An ATP molecule binds to the protein and is broken down into ADP and a phosphate group.
| Feature | Primary Active Transport | Secondary Active Transport | | :--- | :--- | :--- | | | ATP (or light) | Ion gradient (e.g., Na⁺ or H⁺) | | ATP Usage | Yes, directly | No | | Original Gradient Needed? | No (it creates the gradient) | Yes (it uses the gradient) | | Direction of Transport | Moves specific ions/molecules one way | Moves two molecules simultaneously | | Example | Sodium-Potassium Pump, Calcium Pump | SGLT (glucose uptake), Na⁺/Ca²⁺ exchanger |
Secondary active transport, on the other hand, does not directly use ATP to transport molecules. Instead, it relies on the concentration gradient of another molecule, typically an ion, to drive the transport of a second molecule against its concentration gradient.
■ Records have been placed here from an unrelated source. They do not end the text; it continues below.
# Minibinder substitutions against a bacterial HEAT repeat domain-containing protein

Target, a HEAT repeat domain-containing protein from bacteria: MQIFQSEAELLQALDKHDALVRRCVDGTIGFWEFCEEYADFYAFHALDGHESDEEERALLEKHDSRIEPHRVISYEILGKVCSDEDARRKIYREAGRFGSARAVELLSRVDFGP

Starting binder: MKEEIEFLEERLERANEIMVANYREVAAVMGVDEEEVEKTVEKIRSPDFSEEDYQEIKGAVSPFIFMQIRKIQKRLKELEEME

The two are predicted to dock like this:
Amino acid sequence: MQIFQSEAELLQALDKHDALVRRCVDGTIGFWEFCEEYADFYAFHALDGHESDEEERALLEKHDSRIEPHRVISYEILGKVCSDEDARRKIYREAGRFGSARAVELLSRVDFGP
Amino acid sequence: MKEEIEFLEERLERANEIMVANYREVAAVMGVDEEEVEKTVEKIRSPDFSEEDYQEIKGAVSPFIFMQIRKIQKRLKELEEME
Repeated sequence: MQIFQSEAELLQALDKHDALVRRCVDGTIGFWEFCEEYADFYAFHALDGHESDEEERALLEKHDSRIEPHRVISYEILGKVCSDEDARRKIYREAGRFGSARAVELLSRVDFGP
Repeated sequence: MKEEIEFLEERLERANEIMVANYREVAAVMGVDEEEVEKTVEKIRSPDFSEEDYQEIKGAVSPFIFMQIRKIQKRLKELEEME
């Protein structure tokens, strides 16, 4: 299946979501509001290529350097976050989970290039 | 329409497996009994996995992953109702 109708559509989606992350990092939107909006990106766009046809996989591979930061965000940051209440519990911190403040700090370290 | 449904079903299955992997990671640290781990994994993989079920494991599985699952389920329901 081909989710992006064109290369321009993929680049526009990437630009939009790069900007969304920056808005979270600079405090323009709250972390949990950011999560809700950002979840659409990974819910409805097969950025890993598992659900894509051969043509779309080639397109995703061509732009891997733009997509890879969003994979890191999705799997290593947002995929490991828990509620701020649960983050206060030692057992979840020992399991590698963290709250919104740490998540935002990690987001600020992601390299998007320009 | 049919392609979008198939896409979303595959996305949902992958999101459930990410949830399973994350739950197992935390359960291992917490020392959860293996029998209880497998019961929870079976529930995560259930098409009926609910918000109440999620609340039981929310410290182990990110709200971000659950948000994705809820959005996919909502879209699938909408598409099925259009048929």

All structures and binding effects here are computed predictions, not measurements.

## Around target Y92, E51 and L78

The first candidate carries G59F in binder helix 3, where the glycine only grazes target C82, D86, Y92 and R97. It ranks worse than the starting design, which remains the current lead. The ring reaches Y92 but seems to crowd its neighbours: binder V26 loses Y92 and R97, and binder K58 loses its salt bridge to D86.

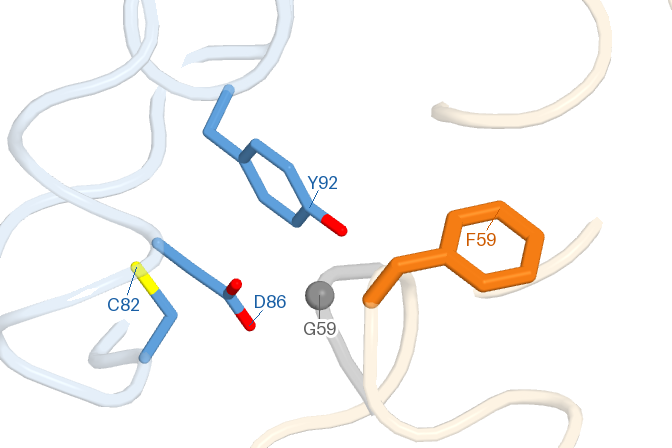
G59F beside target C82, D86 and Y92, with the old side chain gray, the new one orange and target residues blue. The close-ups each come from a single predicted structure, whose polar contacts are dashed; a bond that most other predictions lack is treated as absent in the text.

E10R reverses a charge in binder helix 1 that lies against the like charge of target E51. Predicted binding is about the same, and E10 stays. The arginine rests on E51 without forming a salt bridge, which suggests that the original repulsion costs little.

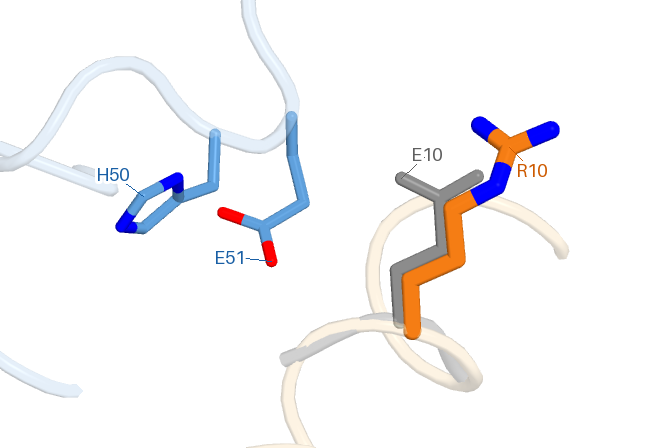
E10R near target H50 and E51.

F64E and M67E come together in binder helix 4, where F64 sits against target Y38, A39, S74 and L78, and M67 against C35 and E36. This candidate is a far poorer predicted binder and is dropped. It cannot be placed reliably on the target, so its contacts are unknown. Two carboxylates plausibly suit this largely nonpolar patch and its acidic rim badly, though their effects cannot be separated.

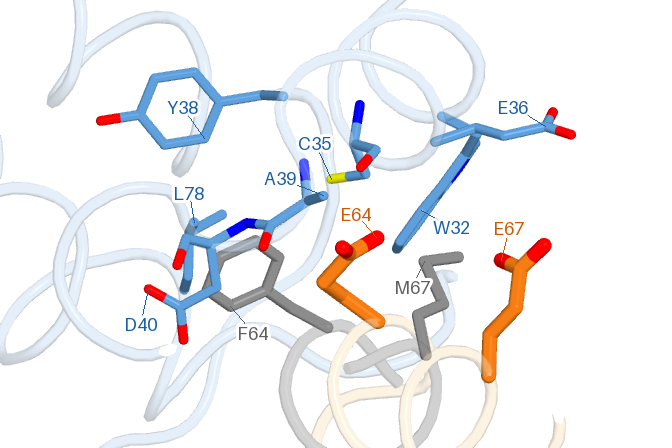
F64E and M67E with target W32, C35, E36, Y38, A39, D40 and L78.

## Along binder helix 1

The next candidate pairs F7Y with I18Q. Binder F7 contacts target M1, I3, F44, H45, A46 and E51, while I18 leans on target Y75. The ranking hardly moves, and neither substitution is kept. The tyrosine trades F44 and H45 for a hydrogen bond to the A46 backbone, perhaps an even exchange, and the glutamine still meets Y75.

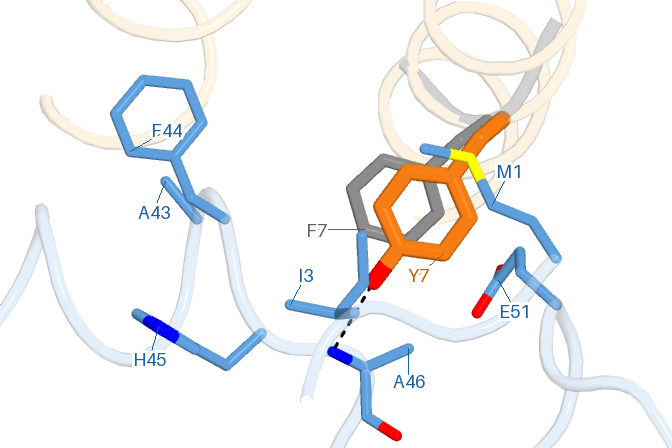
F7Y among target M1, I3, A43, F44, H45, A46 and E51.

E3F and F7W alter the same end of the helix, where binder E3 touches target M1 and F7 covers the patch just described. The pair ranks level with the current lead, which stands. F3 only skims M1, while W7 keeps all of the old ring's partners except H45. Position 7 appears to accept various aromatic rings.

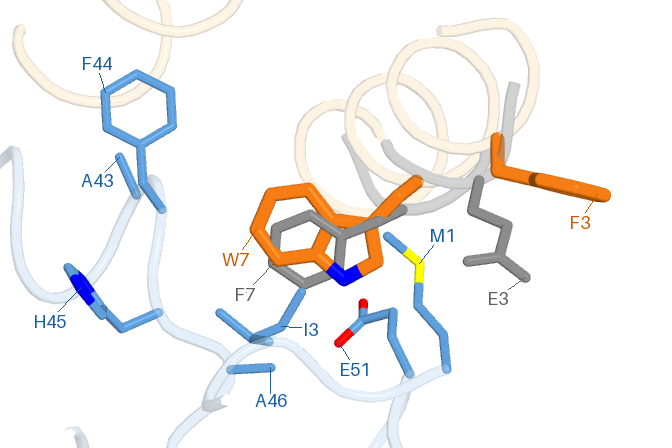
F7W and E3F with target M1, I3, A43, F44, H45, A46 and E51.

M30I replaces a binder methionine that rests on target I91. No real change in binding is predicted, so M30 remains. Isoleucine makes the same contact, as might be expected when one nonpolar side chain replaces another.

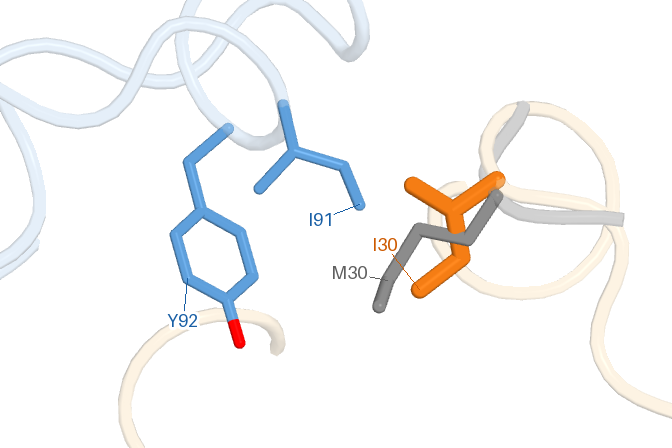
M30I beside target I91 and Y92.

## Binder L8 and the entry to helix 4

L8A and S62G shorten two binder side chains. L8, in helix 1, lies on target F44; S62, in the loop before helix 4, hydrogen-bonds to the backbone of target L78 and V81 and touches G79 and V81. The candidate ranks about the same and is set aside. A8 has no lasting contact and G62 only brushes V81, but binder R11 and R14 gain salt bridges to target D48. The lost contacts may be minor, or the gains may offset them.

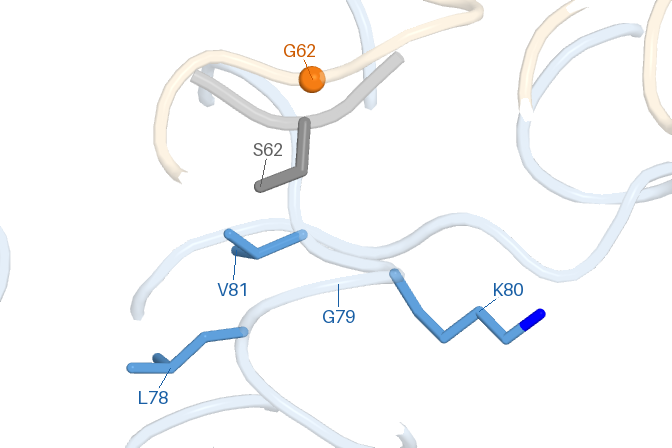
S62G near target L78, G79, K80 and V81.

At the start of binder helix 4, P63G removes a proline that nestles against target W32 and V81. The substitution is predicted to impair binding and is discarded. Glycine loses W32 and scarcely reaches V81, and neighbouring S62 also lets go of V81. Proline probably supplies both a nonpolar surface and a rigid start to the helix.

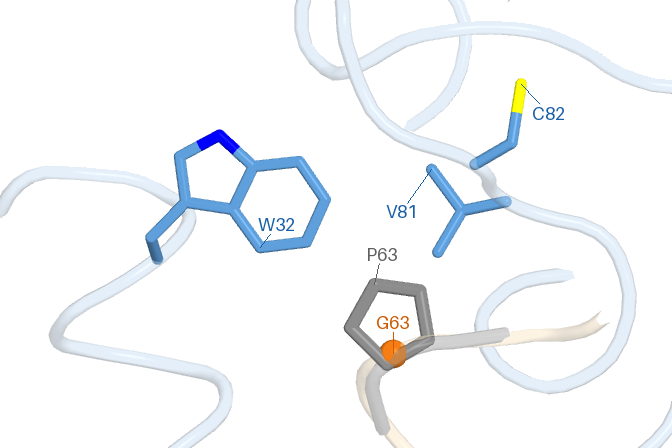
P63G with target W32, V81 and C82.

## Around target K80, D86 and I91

This process is often coupled with primary active transport, where the energy stored in the concentration gradient of an ion (e.g., sodium) is used to transport another molecule. Examples of secondary active transport include the cotransport of glucose and amino acids in the intestine.
Secondary active transport is a bit more clever. It doesn't use ATP directly. Instead, it hitches a ride on the energy stored in an electrochemical gradient created by primary active transport.